Vortrag
Samstag, 9.6.2012, 10:30h

David Shulman

A South Indian Job? Valin, King of the Monkeys, and an Impassive God

In classical India we find the Job-like figure of Valin, King of the Monkeys, killed without reason and from an ambush by Rama, who is God. Valin’s heartbroken, uncomprehending protest became a major theme in the medieval literature of South India. I will present one version from the Tamil Ramayana of Kampan and a short DVD segment showing Valin’s death in the classical Kudiyattam theater of Kerala.

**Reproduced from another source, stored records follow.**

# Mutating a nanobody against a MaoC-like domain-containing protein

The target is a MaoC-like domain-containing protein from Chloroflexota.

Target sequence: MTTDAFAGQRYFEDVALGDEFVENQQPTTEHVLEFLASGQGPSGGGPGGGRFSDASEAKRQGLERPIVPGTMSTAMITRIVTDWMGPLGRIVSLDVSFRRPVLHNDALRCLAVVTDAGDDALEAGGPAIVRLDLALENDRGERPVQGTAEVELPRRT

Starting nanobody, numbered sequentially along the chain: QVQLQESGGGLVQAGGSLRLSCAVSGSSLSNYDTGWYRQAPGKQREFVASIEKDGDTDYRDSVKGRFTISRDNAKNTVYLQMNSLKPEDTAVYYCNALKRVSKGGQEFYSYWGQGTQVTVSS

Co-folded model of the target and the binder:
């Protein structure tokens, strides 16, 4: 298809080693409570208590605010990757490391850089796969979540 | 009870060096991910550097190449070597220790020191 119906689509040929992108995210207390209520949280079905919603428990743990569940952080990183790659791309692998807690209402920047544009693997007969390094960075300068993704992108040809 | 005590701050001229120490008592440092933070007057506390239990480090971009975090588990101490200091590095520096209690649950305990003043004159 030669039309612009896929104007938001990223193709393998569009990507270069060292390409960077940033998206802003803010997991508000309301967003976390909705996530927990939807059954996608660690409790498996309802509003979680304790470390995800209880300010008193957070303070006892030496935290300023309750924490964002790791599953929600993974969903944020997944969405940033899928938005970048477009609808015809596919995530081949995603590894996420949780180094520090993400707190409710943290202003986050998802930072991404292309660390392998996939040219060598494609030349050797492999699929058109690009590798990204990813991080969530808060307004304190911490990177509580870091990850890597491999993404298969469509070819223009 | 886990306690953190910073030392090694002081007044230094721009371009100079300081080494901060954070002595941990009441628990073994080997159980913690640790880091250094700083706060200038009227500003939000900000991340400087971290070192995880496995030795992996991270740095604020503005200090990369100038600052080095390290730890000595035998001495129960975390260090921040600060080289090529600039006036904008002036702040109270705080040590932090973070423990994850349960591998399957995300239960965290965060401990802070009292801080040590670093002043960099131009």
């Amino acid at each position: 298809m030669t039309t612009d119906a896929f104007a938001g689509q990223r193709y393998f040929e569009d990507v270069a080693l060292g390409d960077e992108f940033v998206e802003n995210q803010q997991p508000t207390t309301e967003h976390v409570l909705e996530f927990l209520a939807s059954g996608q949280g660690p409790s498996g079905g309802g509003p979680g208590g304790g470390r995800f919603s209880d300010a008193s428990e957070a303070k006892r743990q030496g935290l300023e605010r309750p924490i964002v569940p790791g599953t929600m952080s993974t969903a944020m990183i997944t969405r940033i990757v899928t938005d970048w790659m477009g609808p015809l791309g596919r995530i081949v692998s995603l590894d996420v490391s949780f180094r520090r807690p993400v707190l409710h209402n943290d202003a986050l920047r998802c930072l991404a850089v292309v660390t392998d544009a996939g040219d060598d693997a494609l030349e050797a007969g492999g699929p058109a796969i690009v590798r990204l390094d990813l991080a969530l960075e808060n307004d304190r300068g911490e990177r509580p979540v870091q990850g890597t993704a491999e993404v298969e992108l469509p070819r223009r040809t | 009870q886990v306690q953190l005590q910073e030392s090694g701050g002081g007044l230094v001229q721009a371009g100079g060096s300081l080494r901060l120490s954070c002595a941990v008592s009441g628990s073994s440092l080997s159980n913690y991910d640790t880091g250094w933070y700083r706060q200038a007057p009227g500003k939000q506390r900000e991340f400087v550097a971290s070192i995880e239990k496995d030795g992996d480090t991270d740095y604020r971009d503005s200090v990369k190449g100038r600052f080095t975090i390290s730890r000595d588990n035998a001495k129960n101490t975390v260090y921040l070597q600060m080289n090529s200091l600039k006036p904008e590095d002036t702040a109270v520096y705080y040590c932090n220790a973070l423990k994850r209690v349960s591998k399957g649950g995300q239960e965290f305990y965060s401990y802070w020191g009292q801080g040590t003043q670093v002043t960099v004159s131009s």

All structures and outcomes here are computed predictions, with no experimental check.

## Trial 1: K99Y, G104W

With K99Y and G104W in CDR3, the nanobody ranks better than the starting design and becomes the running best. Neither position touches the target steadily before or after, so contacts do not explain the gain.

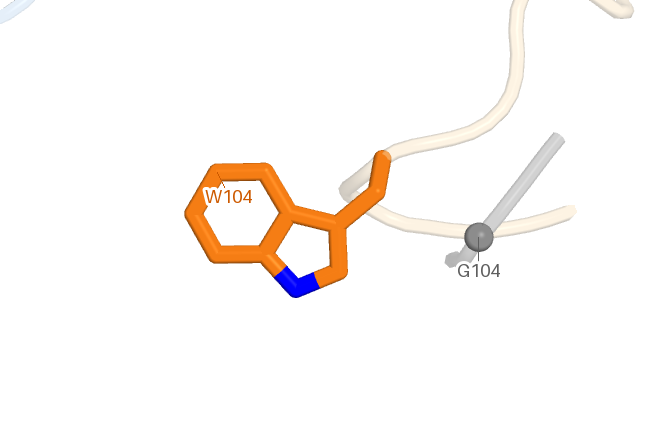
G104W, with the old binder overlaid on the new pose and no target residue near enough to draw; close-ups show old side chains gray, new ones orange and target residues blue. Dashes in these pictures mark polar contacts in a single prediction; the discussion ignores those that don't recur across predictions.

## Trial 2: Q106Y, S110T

David Shulman is Professor of Indian Studies and Comparative Religion at the Hebrew University, Jerusalem, where he has been teaching since 1977, after obtaining a Ph.D. in Tamil Literature from the University of London. He has held visiting appointments at the University of Wisconsin, Johns Hopkins, the University of Pennsylvania, and the University of Chicago. He is an elected member of the Israel Academy of Sciences and Humanities, and from 1992 to 1998 directed the Institute for Advanced Studies in Jerusalem. He is now director of the Martin Buber Society of Fellows in the Humanities. He has been a Guggenheim and MacArthur Fellow, among many other distinctions, and was awarded the Emet Prize. He has published over thirty books as author or editor, including works on numerous aspects of Indian culture and comparative studies in culture and religion. David Shulman is also a peace activist and a member of a joint Israeli-Palestinian grassroots movement for non-violence called Ta’ayush. His book on the Israeli peace movement, Dark Hope, has been published in several languages.